Data science is an emerging field in healthcare and leverages large amounts of real-time and historical data to make predictions on defined parameters. Machine learning is a field of data science where clinicians can input information into an algorithm which then products output information that can be used help make decisions around the care of a specific condition. As more data is fed into the algorithm, it “learns” to improve on the predictions. A tool like this can harness the collective experience of many surgeons and thousands of patients rather than the individual experience of the single surgeon.
Dr. Parsons, along with a team of other surgeons, engineers and data scientists, has help developed a clinical decision support tool for shoulder replacement called Predict+. This software platform allows the physician to enter information about age, gender, diagnosis, medical history and preoperative pain and function into a machine learning interface. The software then can generate predicted outcomes of either anatomic or reverse shoulder replacement in terms of pain relief, improvement in range of motion, potential complications and what risk factors drive those complications.

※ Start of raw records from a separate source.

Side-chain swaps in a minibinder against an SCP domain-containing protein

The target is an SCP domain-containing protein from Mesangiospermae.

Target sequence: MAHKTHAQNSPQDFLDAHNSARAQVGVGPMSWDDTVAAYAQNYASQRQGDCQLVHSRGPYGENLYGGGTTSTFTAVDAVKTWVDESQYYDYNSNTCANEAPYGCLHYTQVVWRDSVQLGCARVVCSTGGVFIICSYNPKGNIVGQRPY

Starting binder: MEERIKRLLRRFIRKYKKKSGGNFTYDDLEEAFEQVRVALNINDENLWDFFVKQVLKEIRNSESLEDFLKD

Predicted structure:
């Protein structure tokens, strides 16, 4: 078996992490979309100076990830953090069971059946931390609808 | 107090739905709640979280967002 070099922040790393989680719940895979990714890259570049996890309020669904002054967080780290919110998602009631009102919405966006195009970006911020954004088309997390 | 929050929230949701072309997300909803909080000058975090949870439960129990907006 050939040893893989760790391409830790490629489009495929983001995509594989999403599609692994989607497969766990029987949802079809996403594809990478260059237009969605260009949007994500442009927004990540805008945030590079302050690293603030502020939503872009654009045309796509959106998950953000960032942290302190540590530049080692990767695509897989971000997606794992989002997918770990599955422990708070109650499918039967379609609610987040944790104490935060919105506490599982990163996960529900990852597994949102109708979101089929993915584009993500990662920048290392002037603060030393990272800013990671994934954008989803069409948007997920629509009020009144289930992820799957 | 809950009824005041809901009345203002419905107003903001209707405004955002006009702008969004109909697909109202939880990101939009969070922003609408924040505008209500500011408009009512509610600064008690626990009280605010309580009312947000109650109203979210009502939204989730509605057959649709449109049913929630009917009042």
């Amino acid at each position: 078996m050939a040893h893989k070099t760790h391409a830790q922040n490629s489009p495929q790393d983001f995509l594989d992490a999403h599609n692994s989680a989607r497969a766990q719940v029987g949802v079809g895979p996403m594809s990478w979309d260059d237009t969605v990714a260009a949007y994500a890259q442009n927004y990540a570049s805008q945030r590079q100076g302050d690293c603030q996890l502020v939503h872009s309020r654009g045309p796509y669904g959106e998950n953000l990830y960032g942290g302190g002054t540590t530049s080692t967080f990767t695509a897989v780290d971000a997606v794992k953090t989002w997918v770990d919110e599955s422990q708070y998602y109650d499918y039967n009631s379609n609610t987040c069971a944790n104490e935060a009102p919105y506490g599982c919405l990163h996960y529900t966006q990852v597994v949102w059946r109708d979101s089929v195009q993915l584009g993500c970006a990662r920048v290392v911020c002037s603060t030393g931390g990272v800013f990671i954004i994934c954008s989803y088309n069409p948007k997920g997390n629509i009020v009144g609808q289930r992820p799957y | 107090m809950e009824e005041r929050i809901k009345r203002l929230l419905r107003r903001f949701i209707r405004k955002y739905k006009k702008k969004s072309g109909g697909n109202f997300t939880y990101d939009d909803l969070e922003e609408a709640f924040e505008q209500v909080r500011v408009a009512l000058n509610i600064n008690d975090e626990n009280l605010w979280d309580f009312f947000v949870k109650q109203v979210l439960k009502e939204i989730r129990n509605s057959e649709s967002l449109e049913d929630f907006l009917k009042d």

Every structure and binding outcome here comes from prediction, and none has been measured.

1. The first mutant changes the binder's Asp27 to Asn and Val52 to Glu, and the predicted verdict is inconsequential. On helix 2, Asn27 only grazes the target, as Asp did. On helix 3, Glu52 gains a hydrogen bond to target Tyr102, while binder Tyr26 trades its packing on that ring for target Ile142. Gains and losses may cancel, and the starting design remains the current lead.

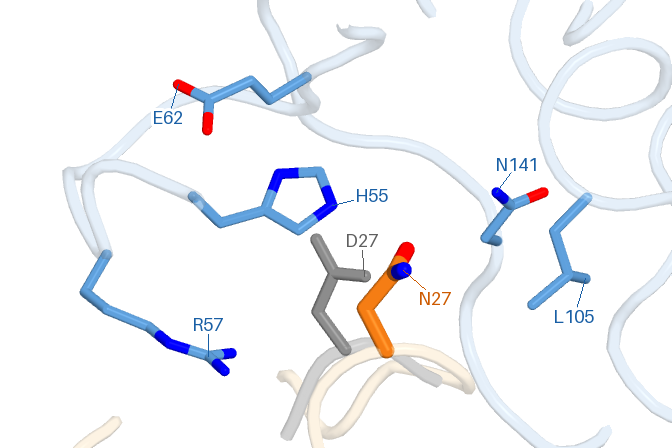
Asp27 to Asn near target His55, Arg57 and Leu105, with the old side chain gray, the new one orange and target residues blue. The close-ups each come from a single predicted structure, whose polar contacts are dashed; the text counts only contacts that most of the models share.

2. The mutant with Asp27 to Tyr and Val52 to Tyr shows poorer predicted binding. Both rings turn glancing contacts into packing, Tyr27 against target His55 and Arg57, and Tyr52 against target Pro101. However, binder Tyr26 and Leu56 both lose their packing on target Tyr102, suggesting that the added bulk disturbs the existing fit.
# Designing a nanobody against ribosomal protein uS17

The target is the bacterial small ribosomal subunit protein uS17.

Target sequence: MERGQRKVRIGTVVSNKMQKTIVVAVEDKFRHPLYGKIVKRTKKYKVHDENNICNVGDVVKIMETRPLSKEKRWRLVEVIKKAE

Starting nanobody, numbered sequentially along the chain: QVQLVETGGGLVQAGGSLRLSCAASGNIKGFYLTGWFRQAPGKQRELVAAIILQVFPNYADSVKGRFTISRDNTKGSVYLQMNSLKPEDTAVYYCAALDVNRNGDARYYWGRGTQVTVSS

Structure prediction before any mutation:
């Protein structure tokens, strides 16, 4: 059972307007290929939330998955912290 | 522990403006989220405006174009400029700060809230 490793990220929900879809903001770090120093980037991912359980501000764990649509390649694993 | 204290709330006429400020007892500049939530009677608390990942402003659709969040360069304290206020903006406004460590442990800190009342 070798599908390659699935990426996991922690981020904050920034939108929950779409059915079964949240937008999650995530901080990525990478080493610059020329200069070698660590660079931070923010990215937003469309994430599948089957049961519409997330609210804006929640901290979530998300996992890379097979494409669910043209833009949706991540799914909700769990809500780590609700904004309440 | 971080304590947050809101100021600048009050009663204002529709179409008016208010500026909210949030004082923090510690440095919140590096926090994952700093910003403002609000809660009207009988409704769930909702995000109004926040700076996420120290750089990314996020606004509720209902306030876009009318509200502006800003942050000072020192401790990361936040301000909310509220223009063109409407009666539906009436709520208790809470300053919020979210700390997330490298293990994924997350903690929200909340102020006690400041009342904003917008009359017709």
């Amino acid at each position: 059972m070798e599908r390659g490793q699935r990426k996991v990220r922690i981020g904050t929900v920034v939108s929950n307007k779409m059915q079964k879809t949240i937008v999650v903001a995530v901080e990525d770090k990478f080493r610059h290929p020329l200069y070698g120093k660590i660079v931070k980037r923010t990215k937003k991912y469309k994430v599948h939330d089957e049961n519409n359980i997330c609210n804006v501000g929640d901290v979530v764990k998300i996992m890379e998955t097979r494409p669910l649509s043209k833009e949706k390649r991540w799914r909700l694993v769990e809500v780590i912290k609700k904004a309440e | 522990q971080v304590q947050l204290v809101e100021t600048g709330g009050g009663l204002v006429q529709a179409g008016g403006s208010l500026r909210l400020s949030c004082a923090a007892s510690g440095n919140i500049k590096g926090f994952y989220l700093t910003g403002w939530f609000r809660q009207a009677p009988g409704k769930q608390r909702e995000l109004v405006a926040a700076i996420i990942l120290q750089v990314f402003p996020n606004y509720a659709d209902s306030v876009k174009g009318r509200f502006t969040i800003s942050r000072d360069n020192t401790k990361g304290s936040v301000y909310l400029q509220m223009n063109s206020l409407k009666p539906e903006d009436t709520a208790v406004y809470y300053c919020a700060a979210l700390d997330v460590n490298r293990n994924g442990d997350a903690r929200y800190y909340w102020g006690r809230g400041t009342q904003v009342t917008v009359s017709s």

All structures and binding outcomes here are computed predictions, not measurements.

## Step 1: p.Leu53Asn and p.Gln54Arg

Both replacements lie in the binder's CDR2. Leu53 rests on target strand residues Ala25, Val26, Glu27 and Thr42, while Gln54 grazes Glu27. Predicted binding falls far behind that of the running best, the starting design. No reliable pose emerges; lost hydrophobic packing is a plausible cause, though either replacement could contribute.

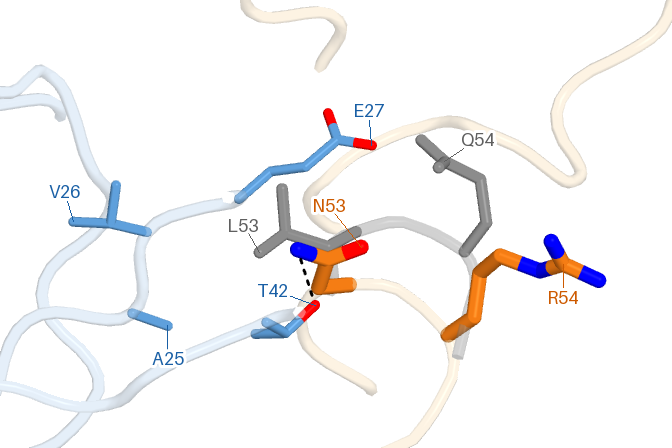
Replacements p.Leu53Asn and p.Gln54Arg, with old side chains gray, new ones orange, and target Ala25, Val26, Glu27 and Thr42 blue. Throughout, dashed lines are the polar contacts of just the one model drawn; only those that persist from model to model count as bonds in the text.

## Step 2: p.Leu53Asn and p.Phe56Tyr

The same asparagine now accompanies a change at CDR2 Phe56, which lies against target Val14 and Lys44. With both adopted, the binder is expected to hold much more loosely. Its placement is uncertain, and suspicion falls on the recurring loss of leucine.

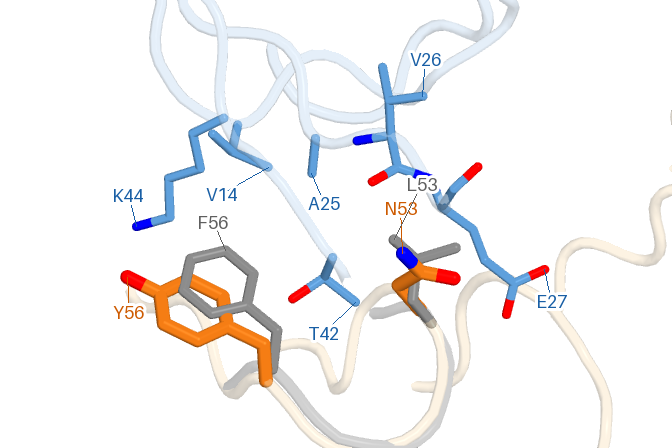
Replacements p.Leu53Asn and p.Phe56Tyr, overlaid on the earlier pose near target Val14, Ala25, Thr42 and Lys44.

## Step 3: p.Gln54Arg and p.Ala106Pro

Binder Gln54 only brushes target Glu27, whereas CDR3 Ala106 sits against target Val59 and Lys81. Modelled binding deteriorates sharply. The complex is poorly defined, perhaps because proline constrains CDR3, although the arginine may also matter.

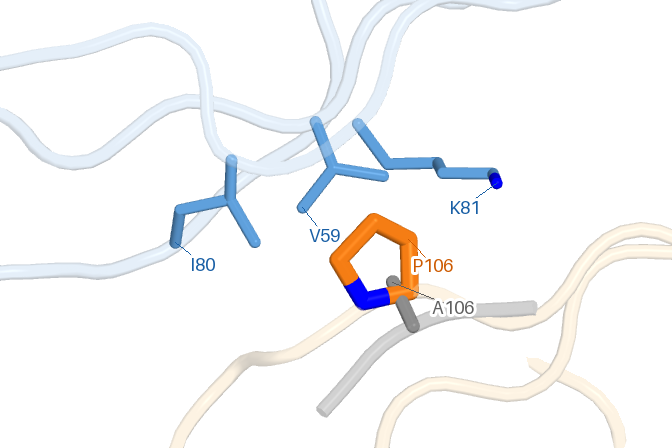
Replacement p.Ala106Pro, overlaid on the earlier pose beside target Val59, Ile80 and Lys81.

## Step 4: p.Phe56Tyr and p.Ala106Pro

This information can be helpful for both surgeons and patients deciding upon the best course of action for degenerative shoulder conditions. Not only can it predict whether an anatomic or reverse shoulder will provide better function, but it can also tell the surgeon which risk factors could be addressed preoperatively to improve the patient’s outcome after surgery. For the patient, being able to see quantitative, evidence-based information about their expected improvement after surgery can help set realistic expectations for what can be achieved and whether the degree of improvement warrants surgical intervention at the current level of functional disability. This video demonstrates an example of using Predict+ to determine a patient’s prospective outcome after shoulder replacement.
The Predict+ design team ultimately hopes to incorporate imaging data as well as data from their GPS preoperative planning and surgical navigation platform to ultimately predict the best combination of implants and their position to optimize function after surgery.
Dr. Parsons has been invited to present about Predict+ at several national an international venues including the Australian Equinoxe Users Group, the New England Shoulder and Elbow Surgeons Annual Meeting, the Exactech Masters Course and a European webinar on Advanced Technologies in Shoulder Arthroplasty. He also serves as a design surgeon for the GPS planning and navigation platform which allows surgeons to perform shoulder replacement with much improved precision over conventional techniques.